Requirement: Retype each entry verbatim. Do not include the images.

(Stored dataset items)
◇ ◇ ◇ ◇ ◇
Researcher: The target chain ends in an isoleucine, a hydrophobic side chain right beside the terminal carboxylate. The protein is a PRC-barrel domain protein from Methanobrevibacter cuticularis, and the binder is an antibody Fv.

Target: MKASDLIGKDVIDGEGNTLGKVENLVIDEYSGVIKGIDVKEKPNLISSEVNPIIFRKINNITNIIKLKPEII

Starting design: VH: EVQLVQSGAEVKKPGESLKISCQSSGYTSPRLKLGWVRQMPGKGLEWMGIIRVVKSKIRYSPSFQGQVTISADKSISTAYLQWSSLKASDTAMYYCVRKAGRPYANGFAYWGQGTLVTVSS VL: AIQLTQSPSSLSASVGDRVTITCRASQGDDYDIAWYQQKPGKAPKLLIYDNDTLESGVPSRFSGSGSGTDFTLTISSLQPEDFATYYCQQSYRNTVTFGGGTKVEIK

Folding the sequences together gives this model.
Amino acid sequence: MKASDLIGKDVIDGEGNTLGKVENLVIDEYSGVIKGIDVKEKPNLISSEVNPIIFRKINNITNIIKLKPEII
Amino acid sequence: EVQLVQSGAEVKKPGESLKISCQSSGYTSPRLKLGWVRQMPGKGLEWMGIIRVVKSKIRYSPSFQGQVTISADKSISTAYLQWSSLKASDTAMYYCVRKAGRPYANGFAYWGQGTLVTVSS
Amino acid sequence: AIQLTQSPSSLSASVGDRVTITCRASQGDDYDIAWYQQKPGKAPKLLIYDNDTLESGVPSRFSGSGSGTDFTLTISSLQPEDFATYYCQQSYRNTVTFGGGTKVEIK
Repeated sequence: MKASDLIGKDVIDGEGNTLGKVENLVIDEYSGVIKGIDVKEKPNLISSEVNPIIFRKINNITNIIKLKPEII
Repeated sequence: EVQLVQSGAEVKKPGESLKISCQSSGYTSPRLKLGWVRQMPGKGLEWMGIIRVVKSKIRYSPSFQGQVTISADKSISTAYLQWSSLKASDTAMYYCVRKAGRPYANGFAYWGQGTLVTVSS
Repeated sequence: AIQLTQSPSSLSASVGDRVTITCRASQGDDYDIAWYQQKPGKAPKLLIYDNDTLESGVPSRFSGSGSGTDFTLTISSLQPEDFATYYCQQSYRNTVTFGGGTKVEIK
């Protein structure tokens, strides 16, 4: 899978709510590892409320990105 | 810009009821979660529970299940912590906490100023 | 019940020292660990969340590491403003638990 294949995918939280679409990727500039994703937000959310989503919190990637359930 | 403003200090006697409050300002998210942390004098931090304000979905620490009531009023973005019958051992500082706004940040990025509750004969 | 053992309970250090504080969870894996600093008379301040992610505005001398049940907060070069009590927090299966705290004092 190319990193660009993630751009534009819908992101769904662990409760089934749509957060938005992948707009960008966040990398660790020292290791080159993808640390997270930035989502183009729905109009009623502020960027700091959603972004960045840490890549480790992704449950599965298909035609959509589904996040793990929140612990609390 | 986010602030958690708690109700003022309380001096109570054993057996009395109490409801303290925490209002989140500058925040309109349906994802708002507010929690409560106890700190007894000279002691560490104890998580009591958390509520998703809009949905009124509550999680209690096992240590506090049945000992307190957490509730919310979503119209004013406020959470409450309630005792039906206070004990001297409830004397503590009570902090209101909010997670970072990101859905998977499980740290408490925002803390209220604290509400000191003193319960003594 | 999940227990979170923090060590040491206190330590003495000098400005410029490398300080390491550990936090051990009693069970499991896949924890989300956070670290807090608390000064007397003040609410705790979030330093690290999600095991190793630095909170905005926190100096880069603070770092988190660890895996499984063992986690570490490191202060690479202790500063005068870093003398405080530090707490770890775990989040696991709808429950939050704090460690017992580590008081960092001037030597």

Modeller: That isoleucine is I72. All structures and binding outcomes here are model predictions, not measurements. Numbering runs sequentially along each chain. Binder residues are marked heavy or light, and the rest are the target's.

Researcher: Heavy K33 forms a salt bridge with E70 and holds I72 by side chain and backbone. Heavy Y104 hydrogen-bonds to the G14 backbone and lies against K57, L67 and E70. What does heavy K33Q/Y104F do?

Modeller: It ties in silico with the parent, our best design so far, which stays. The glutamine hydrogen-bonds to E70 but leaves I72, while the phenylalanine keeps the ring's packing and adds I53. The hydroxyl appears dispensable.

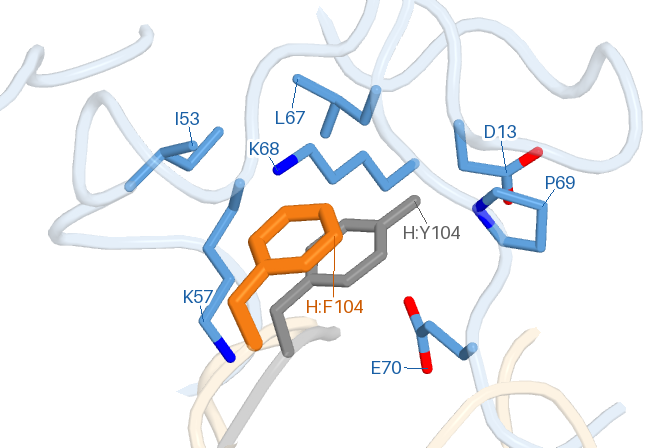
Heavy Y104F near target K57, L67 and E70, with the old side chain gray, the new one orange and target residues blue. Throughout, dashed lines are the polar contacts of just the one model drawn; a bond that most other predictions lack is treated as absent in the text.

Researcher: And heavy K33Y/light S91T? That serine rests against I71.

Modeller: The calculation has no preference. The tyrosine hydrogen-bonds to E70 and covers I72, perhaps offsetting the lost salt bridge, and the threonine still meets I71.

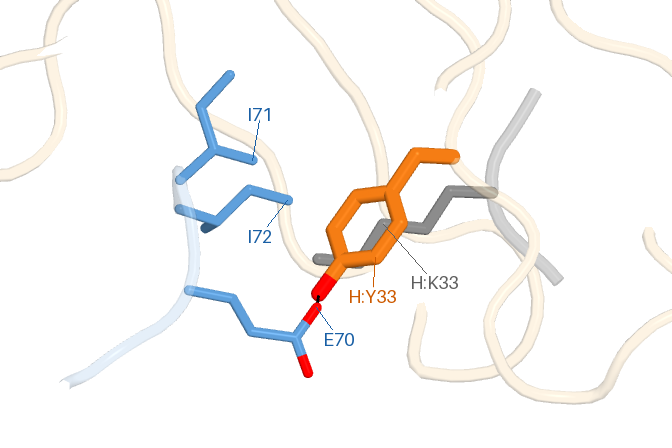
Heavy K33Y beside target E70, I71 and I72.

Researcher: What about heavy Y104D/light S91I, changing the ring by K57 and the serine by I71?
◇ ◇ ◇ ◇ ◇
Your solution:
Researcher: The target chain ends in an isoleucine, a hydrophobic side chain right beside the terminal carboxylate. The protein is a PRC-barrel domain protein from Methanobrevibacter cuticularis, and the binder is an antibody Fv.

Target: MKASDLIGKDVIDGEGNTLGKVENLVIDEYSGVIKGIDVKEKPNLISSEVNPIIFRKINNITNIIKLKPEII

Starting design: VH: EVQLVQSGAEVKKPGESLKISCQSSGYTSPRLKLGWVRQMPGKGLEWMGIIRVVKSKIRYSPSFQGQVTISADKSISTAYLQWSSLKASDTAMYYCVRKAGRPYANGFAYWGQGTLVTVSS VL: AIQLTQSPSSLSASVGDRVTITCRASQGDDYDIAWYQQKPGKAPKLLIYDNDTLESGVPSRFSGSGSGTDFTLTISSLQPEDFATYYCQQSYRNTVTFGGGTKVEIK

Folding the sequences together gives this model.
Amino acid sequence: MKASDLIGKDVIDGEGNTLGKVENLVIDEYSGVIKGIDVKEKPNLISSEVNPIIFRKINNITNIIKLKPEII
Amino acid sequence: EVQLVQSGAEVKKPGESLKISCQSSGYTSPRLKLGWVRQMPGKGLEWMGIIRVVKSKIRYSPSFQGQVTISADKSISTAYLQWSSLKASDTAMYYCVRKAGRPYANGFAYWGQGTLVTVSS
Amino acid sequence: AIQLTQSPSSLSASVGDRVTITCRASQGDDYDIAWYQQKPGKAPKLLIYDNDTLESGVPSRFSGSGSGTDFTLTISSLQPEDFATYYCQQSYRNTVTFGGGTKVEIK
Repeated sequence: MKASDLIGKDVIDGEGNTLGKVENLVIDEYSGVIKGIDVKEKPNLISSEVNPIIFRKINNITNIIKLKPEII
Repeated sequence: EVQLVQSGAEVKKPGESLKISCQSSGYTSPRLKLGWVRQMPGKGLEWMGIIRVVKSKIRYSPSFQGQVTISADKSISTAYLQWSSLKASDTAMYYCVRKAGRPYANGFAYWGQGTLVTVSS
Repeated sequence: AIQLTQSPSSLSASVGDRVTITCRASQGDDYDIAWYQQKPGKAPKLLIYDNDTLESGVPSRFSGSGSGTDFTLTISSLQPEDFATYYCQQSYRNTVTFGGGTKVEIK
């Protein structure tokens, strides 16, 4: 899978709510590892409320990105 | 810009009821979660529970299940912590906490100023 | 019940020292660990969340590491403003638990 294949995918939280679409990727500039994703937000959310989503919190990637359930 | 403003200090006697409050300002998210942390004098931090304000979905620490009531009023973005019958051992500082706004940040990025509750004969 | 053992309970250090504080969870894996600093008379301040992610505005001398049940907060070069009590927090299966705290004092 190319990193660009993630751009534009819908992101769904662990409760089934749509957060938005992948707009960008966040990398660790020292290791080159993808640390997270930035989502183009729905109009009623502020960027700091959603972004960045840490890549480790992704449950599965298909035609959509589904996040793990929140612990609390 | 986010602030958690708690109700003022309380001096109570054993057996009395109490409801303290925490209002989140500058925040309109349906994802708002507010929690409560106890700190007894000279002691560490104890998580009591958390509520998703809009949905009124509550999680209690096992240590506090049945000992307190957490509730919310979503119209004013406020959470409450309630005792039906206070004990001297409830004397503590009570902090209101909010997670970072990101859905998977499980740290408490925002803390209220604290509400000191003193319960003594 | 999940227990979170923090060590040491206190330590003495000098400005410029490398300080390491550990936090051990009693069970499991896949924890989300956070670290807090608390000064007397003040609410705790979030330093690290999600095991190793630095909170905005926190100096880069603070770092988190660890895996499984063992986690570490490191202060690479202790500063005068870093003398405080530090707490770890775990989040696991709808429950939050704090460690017992580590008081960092001037030597």

Modeller: That isoleucine is I72. All structures and binding outcomes here are model predictions, not measurements. Numbering runs sequentially along each chain. Binder residues are marked heavy or light, and the rest are the target's.

Researcher: Heavy K33 forms a salt bridge with E70 and holds I72 by side chain and backbone. Heavy Y104 hydrogen-bonds to the G14 backbone and lies against K57, L67 and E70. What does heavy K33Q/Y104F do?

Modeller: It ties in silico with the parent, our best design so far, which stays. The glutamine hydrogen-bonds to E70 but leaves I72, while the phenylalanine keeps the ring's packing and adds I53. The hydroxyl appears dispensable.

Heavy Y104F near target K57, L67 and E70, with the old side chain gray, the new one orange and target residues blue. Throughout, dashed lines are the polar contacts of just the one model drawn; a bond that most other predictions lack is treated as absent in the text.

Researcher: And heavy K33Y/light S91T? That serine rests against I71.

Modeller: The calculation has no preference. The tyrosine hydrogen-bonds to E70 and covers I72, perhaps offsetting the lost salt bridge, and the threonine still meets I71.

Heavy K33Y beside target E70, I71 and I72.

Researcher: What about heavy Y104D/light S91I, changing the ring by K57 and the serine by I71?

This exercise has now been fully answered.